Если было на свете что-то абсолютно чужое ему и непонятное, то это была дочь. Все в ней, начиная с завернутых снизу джинсов и кончая орущей музыкой, было ему противно, вызывало неприязнь и раздражение. Каждый раз, когда они садились вместе за стол и она начинала пальцами ковыряться в салате, он не понимал, как это могло быть, что эту отвратную девицу он когда-то туго заворачивал во фланелевые пеленки? Как это могло случиться, что у него, очень лояльного во всем человека, родилось существо, которое вслух может сказать вещи, о которых он и подумать боится.

У нее не было ничего святого, разве что модные диски, да и то не святость это, что-то другое. Достоевский же был у нее – сумасшедший, Толстой – кретин, Тургенев – манная каша, от Чехова у нее сыпь… Она говорила это матери, у которой училась литературе, а Анна отмахивалась: «А ну их! Они все такие, пройдет!» Алексей Николаевич в это «пройдет» не верил. Если уважения нет сразу, откуда оно потом возьмется? Из каких ростков? «Пушкина она любит», – говорила Анна. Но Пушкин – это мало. Гений там и прочее, но ведь поэт, а значит, завиток в литературе. Такая у Алексея Николаевича была теория, он с ней никуда не вылезал, но был убежден: настоящая литература – это проза. А дочь читает поэтов, потому что строчки короче… Но и этого он не говорил, допускал, что он в этом деле не очень сведущ… Сам же он читать любил, и читал много, последнее время увлекся историческими романами, любил проводить аналогии, а Ленка могла сказать: «Тебе история нужна, чтоб не думать про сегодня. А мне наплевать, что было раньше. Мне надо знать, что будет завтра». Он ей говорил, что все на свете из вчера в сегодня, а из сегодня в завтра, и тогда она открытым текстом спрашивала его о 37-м годе и, шевеля ноздрями, смеялась: а во что выросло это вчера? Он объяснял, а она махала рукой: на таком уровне, мол, и без тебя знаю. «Но если ты ковыряешься в опричнине…»

– Я не ковыряюсь, – кричал он. – История не салат! Это ты ковыряешься в больном, что стыдно…
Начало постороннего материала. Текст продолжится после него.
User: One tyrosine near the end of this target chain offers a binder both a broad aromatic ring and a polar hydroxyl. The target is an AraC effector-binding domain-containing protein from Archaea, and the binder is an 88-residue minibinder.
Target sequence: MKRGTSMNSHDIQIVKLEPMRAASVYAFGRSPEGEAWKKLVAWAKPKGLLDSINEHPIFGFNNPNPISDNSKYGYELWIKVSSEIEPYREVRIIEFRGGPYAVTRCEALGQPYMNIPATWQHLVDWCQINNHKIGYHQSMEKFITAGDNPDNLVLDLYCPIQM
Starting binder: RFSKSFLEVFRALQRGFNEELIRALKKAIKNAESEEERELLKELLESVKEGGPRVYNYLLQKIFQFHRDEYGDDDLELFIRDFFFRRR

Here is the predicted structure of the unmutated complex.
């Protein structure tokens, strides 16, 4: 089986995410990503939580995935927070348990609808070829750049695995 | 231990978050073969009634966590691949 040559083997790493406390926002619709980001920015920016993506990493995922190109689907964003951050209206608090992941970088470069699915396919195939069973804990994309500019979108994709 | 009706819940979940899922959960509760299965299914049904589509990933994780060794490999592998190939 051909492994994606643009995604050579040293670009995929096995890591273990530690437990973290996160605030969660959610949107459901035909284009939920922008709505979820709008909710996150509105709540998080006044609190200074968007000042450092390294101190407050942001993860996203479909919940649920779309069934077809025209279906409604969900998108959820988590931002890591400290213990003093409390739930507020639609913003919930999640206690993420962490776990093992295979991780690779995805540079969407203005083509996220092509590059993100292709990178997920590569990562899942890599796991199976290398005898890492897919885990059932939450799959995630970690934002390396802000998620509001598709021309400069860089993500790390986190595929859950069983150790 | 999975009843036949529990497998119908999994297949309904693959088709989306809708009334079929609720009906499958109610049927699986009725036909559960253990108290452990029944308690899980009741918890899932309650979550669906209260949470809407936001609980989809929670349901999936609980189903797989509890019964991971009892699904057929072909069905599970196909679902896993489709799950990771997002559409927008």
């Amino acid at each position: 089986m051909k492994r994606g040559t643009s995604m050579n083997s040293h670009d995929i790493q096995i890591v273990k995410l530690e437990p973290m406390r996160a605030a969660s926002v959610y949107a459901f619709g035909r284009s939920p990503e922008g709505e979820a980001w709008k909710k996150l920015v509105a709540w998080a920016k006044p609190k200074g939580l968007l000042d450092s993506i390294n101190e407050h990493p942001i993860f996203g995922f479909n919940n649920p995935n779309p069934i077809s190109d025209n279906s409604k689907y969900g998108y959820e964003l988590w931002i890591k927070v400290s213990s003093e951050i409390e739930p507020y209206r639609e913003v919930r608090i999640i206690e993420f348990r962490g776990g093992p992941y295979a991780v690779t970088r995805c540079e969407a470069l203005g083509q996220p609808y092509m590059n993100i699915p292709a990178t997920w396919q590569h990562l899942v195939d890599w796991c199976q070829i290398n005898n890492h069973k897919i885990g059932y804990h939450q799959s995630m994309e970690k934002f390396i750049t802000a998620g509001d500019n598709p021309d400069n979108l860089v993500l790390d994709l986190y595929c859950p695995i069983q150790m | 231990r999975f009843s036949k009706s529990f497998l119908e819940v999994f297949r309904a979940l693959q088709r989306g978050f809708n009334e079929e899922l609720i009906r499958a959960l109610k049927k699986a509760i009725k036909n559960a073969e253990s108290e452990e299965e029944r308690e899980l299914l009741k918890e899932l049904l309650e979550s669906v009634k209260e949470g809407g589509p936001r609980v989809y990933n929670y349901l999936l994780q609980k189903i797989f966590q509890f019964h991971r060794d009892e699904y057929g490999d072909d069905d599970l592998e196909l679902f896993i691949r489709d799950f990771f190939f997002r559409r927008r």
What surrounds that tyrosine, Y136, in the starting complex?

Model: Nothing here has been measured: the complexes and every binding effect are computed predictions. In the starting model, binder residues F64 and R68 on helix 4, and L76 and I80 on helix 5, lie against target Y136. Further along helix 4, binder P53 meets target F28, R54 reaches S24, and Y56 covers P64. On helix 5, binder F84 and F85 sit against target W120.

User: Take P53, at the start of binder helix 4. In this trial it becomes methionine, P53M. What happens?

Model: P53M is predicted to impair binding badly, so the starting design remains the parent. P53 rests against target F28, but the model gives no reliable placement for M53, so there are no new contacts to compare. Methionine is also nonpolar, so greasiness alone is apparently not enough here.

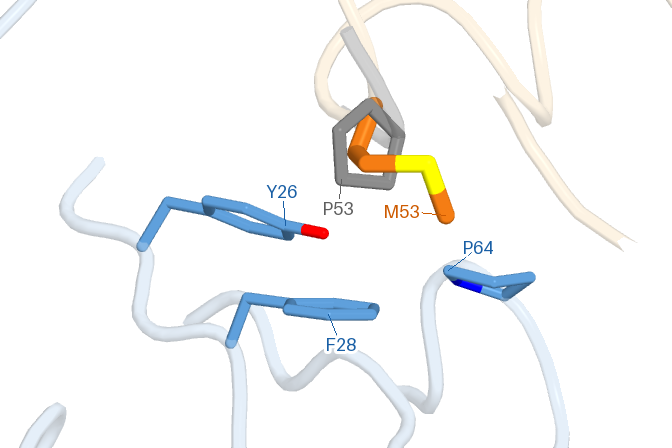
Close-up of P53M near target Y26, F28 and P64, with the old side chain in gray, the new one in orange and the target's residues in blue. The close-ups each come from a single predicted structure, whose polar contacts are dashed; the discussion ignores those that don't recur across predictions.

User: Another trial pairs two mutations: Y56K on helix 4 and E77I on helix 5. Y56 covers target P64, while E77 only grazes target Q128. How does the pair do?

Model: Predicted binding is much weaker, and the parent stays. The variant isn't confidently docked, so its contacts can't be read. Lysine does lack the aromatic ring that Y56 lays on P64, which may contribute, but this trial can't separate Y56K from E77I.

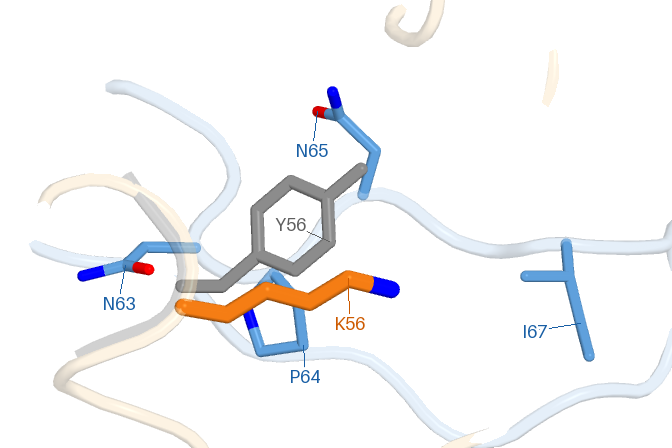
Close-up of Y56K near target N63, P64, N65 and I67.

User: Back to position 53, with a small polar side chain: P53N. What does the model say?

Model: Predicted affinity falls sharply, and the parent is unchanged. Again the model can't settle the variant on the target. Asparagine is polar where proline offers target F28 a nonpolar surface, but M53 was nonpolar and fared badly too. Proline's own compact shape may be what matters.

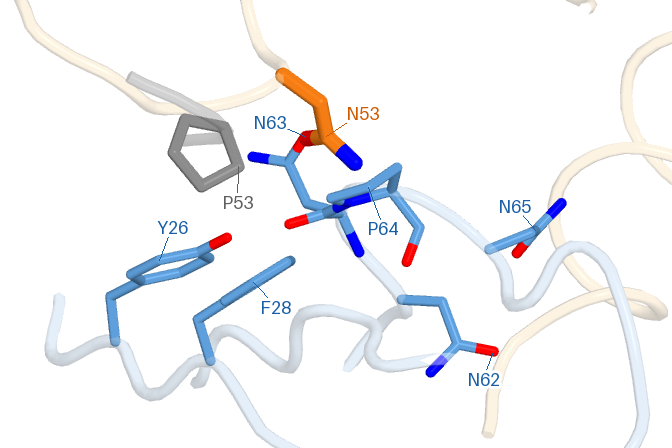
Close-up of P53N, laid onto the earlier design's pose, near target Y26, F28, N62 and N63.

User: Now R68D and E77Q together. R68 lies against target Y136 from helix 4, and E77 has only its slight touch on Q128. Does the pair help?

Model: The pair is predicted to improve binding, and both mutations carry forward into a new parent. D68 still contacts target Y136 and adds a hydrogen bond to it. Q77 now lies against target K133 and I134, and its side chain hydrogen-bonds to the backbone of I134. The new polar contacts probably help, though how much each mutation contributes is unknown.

– Совесть ты наша болезная! – смеялась она. – Как разволновался! – И уходила, не желала слушать и закрывала уши. Потому что ей не надо было знать истину, ей нравилось свое противопоставлять его. «Перестань, – говорила ему Анна. – Начнет зарабатывать сама деньги, станет кормить своих детей и успокоится. Некогда будет. Всякое вольнодумство от праздности. А эта болезнь нам не грозит. Мы ж не миллионеры». Анна все упрощала. Он – знает – обострял. Но, черт возьми, он хотел ее понять, свою дочь! Почему такая немелодичная орущая музыка ей кажется прекрасной? Почему надо носить волосы по плечам до пояса, а косы – плохо. Почему не надо есть хлеб? Почему не годится материно шерстяное платье, обуженное и пригнанное ей по талии? Почему ношеные американские джинсы ей лучше, чем новенькие болгарские? Тысяча «почему», на которые у него нет ответа. Поэтому «привлечь дочь на свою сторону» – это не просто задача, которая еще смущает некоторой непорядочностью, это дело, к которому он просто не знает, как подступиться. Ну что и как он скажет? Знай он, что будет скандал, истерика, слова «ненавижу» и прочие, он ей-Богу был бы спокойнее. А вдруг какое-нибудь циничное «о’кей, папа, подумаешь, проблема!» Он же содрогнется от этого. Как бы ни поворачивалась его жизнь, какие бы перемены не готовила, он хочет и всегда хотел, чтоб у дочери все было красиво, чисто, нравственно, чтоб вырабатывала она оценки верные, порядочные.